Problem to solve: Give back an exact repetition of the material below, from its first line through the line that contains "VH E54S, with", both included, minus the pictures.

Supplied entries:
* * *

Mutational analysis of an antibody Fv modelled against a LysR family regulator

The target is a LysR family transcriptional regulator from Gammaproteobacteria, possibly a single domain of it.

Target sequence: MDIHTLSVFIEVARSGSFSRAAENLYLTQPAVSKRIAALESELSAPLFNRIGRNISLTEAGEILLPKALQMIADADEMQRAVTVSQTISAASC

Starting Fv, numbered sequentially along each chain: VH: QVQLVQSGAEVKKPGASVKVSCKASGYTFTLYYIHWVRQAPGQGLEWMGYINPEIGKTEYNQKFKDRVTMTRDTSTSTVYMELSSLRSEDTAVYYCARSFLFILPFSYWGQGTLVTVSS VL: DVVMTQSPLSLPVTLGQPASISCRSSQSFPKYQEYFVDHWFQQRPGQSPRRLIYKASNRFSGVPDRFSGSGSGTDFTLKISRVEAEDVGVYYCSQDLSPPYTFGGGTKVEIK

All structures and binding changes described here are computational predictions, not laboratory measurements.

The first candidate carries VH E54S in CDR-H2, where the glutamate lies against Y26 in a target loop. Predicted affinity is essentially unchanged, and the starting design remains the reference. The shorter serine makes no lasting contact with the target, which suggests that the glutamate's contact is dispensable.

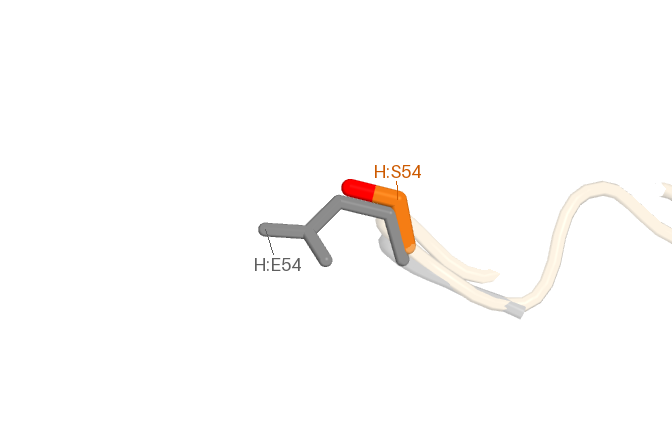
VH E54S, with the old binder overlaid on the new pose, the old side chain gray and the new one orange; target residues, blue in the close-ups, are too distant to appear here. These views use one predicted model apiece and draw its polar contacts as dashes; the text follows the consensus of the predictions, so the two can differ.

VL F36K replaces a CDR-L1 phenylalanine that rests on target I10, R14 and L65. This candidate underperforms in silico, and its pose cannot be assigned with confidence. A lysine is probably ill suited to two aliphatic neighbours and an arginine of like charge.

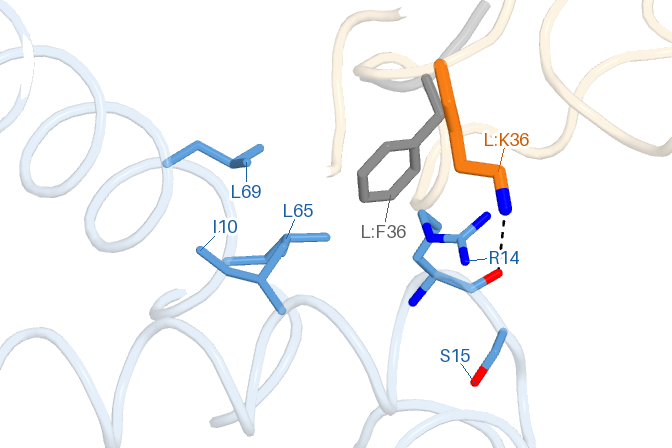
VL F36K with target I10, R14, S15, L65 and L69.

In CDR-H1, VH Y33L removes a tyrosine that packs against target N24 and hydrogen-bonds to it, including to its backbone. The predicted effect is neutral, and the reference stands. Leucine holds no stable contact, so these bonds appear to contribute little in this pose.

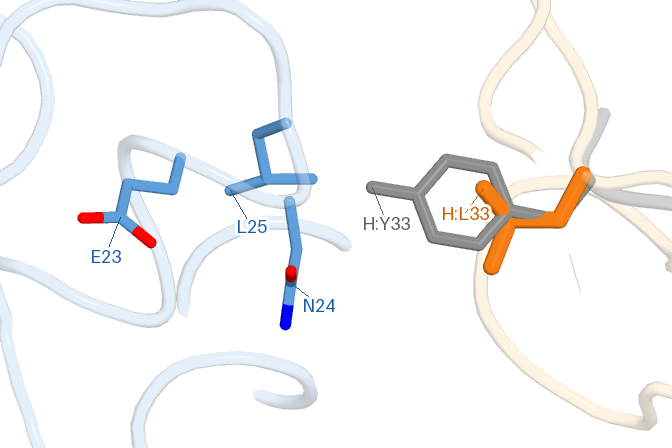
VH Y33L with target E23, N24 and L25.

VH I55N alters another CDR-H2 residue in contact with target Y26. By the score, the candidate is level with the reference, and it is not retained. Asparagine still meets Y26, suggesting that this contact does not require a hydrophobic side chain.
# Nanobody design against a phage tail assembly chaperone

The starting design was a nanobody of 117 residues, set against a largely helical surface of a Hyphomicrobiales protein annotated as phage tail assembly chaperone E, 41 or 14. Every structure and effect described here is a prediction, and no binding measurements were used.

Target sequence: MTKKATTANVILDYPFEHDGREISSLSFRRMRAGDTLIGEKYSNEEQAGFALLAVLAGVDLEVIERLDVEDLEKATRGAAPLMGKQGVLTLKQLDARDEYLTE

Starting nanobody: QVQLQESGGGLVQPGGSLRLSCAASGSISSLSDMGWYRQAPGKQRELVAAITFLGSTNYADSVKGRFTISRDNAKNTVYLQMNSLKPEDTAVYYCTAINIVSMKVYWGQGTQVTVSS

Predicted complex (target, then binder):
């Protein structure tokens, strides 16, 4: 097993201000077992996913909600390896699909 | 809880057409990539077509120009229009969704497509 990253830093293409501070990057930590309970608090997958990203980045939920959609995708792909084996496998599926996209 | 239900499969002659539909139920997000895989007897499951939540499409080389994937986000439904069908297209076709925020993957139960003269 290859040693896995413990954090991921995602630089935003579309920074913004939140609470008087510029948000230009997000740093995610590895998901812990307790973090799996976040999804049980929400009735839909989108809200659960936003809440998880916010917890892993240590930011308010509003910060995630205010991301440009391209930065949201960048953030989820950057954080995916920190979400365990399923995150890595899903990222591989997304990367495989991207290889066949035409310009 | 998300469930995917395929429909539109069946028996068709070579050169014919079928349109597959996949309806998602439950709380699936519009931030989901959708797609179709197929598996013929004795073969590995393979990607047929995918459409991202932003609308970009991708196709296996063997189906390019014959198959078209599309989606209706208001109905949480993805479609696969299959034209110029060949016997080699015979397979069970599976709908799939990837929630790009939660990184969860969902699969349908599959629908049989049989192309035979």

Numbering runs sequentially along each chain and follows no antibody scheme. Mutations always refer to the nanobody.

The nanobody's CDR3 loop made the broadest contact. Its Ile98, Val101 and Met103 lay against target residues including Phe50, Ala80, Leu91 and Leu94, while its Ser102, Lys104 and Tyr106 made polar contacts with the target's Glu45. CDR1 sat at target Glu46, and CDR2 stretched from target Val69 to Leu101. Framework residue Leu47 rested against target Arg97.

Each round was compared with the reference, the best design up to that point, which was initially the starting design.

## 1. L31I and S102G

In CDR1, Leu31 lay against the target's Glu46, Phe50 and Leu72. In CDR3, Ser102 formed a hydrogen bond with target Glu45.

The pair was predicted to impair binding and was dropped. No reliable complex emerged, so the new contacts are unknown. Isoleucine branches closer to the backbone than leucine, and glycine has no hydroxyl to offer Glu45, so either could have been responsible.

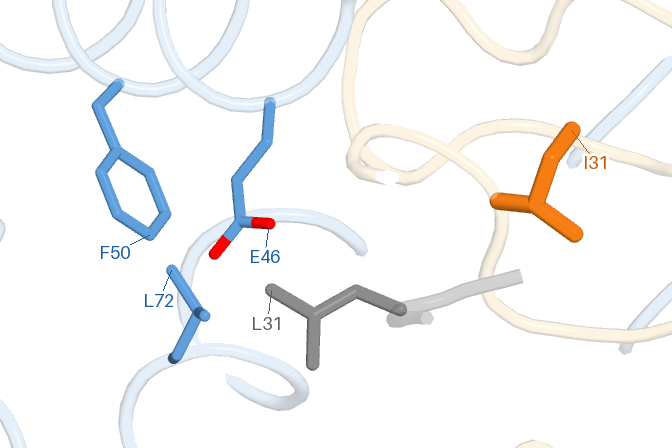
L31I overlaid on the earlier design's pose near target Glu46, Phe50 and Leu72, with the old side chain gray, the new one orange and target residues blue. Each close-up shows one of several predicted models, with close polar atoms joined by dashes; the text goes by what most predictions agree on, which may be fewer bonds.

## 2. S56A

* * *

Your response:
Mutational analysis of an antibody Fv modelled against a LysR family regulator

The target is a LysR family transcriptional regulator from Gammaproteobacteria, possibly a single domain of it.

Target sequence: MDIHTLSVFIEVARSGSFSRAAENLYLTQPAVSKRIAALESELSAPLFNRIGRNISLTEAGEILLPKALQMIADADEMQRAVTVSQTISAASC

Starting Fv, numbered sequentially along each chain: VH: QVQLVQSGAEVKKPGASVKVSCKASGYTFTLYYIHWVRQAPGQGLEWMGYINPEIGKTEYNQKFKDRVTMTRDTSTSTVYMELSSLRSEDTAVYYCARSFLFILPFSYWGQGTLVTVSS VL: DVVMTQSPLSLPVTLGQPASISCRSSQSFPKYQEYFVDHWFQQRPGQSPRRLIYKASNRFSGVPDRFSGSGSGTDFTLKISRVEAEDVGVYYCSQDLSPPYTFGGGTKVEIK

All structures and binding changes described here are computational predictions, not laboratory measurements.

The first candidate carries VH E54S in CDR-H2, where the glutamate lies against Y26 in a target loop. Predicted affinity is essentially unchanged, and the starting design remains the reference. The shorter serine makes no lasting contact with the target, which suggests that the glutamate's contact is dispensable.

VH E54S, with the old binder overlaid on the new pose, the old side chain gray and the new one orange; target residues, blue in the close-ups, are too distant to appear here. These views use one predicted model apiece and draw its polar contacts as dashes; the text follows the consensus of the predictions, so the two can differ.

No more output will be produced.